I agree with Harris’ repeated assertion that libertarian free will is an illusion, or more an aptly an incoherent concept. However to dismiss libertarian free will doesn’t disprove all notions free will, of which there are many. To argue otherwise is like arguing against strict majority rule democracy, dismiss it as untenable and then declaring “democracy is untenable.” Once you move away from the notion of magical free will that gives agents contra-causal abilities which are independent of physics, there’s far less reason to dismiss free will (indeed I don’t believe there is good reason to do so).
What a pseudo-philosopher Harris is - thoughtful circumspection is such a glaring difference between your essay and any of the lectures or essays I’ve hear/read of him. I won’t read his books. Harris is a cipher for a sick society. What is more disturbing is the acclaim or popularity of him in somewhat intellectual circles.

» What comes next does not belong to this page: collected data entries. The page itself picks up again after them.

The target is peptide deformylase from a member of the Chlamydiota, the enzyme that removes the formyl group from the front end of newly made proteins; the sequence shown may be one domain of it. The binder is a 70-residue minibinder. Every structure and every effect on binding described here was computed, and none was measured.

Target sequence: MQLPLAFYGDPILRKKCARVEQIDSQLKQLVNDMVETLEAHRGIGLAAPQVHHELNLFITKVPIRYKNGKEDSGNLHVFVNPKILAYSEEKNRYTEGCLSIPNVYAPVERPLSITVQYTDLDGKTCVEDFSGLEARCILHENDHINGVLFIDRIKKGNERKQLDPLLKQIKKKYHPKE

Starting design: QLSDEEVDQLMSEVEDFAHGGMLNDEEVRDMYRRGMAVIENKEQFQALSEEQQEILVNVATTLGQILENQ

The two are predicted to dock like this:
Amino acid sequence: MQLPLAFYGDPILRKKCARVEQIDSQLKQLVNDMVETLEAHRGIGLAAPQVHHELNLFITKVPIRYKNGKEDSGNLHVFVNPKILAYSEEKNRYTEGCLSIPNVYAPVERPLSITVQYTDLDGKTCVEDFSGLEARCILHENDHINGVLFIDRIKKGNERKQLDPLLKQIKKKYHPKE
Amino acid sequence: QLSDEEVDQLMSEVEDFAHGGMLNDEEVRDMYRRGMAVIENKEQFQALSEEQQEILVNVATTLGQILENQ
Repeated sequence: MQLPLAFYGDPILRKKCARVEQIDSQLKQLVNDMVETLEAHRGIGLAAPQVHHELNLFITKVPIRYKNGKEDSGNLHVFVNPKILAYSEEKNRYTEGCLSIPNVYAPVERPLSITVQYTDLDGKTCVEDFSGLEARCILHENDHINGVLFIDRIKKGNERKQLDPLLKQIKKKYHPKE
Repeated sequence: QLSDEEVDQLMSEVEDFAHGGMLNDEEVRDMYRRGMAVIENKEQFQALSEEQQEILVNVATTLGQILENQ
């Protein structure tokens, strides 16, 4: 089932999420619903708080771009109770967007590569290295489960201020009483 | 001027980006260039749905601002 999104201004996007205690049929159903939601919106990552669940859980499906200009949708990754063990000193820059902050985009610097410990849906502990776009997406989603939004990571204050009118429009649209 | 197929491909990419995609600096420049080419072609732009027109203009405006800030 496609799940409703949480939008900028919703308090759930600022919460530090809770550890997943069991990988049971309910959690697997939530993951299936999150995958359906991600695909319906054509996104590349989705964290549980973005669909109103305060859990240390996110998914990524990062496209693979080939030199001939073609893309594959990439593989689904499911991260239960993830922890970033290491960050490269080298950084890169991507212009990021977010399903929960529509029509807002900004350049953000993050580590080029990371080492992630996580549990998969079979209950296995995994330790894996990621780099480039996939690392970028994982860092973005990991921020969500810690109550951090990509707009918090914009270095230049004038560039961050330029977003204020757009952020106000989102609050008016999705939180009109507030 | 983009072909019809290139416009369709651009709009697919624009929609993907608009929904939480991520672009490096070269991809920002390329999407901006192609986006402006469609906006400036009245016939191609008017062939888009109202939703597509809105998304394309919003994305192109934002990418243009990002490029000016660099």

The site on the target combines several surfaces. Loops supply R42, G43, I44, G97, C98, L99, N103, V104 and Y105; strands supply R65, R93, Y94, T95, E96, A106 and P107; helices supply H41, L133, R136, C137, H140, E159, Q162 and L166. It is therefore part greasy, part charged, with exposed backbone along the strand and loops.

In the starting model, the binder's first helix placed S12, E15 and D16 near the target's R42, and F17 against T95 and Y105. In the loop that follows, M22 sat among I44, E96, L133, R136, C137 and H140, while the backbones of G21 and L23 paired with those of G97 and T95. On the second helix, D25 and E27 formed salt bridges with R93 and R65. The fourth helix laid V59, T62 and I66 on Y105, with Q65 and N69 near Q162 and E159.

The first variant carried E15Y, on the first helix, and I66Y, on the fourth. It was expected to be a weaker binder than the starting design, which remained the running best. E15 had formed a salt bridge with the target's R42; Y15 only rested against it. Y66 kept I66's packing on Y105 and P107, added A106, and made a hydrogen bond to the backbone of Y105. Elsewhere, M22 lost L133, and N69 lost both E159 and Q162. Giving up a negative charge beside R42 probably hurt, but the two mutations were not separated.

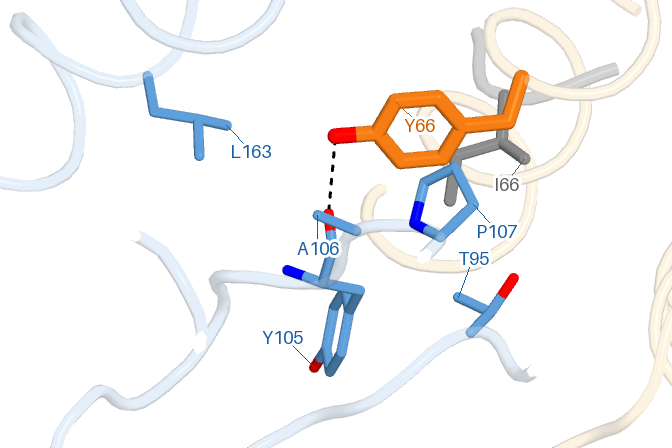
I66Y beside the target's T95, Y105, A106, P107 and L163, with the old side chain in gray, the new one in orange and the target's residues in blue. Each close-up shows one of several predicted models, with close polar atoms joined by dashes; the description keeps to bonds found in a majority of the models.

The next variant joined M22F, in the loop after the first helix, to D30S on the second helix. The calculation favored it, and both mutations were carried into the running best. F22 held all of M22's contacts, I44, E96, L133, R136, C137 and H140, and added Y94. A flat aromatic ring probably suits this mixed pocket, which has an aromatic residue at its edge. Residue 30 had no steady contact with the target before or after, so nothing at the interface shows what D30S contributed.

His examples used are so toxic and gruesome - he could just as easily explain the position theoretically as choosing a coke or pepsi, but he chooses homicide cases - sophomorically guiding the reader for walks in the murder’s shoes. He is so phony - the latest e.g “while it is sad to see an old man repeatedly punched in the face…” as a lead in to some vacuous supercilious “revelation”, in his blog about martial arts. He is a violent nihilist. It is a disservice to our brains to read Harris. A philosophy degree in neuroscience is such a joke in his hands - gasoline and a match.
Harris’ popularity is the result of people not wanting to do philosophy courses because of the reading and wanting something “practical”, when they finally get around to wanting to know about philosophy and politics through the current scene violent fools like Harris set the table. And its not because of his interest in martial arts I regard him a nonsensically hostile - its his stylings and examples in his philosophical-political arguments. That that dimension goes generally overlooked by people is symptomatic to me of a low grade tolerance of needless hostility in a field.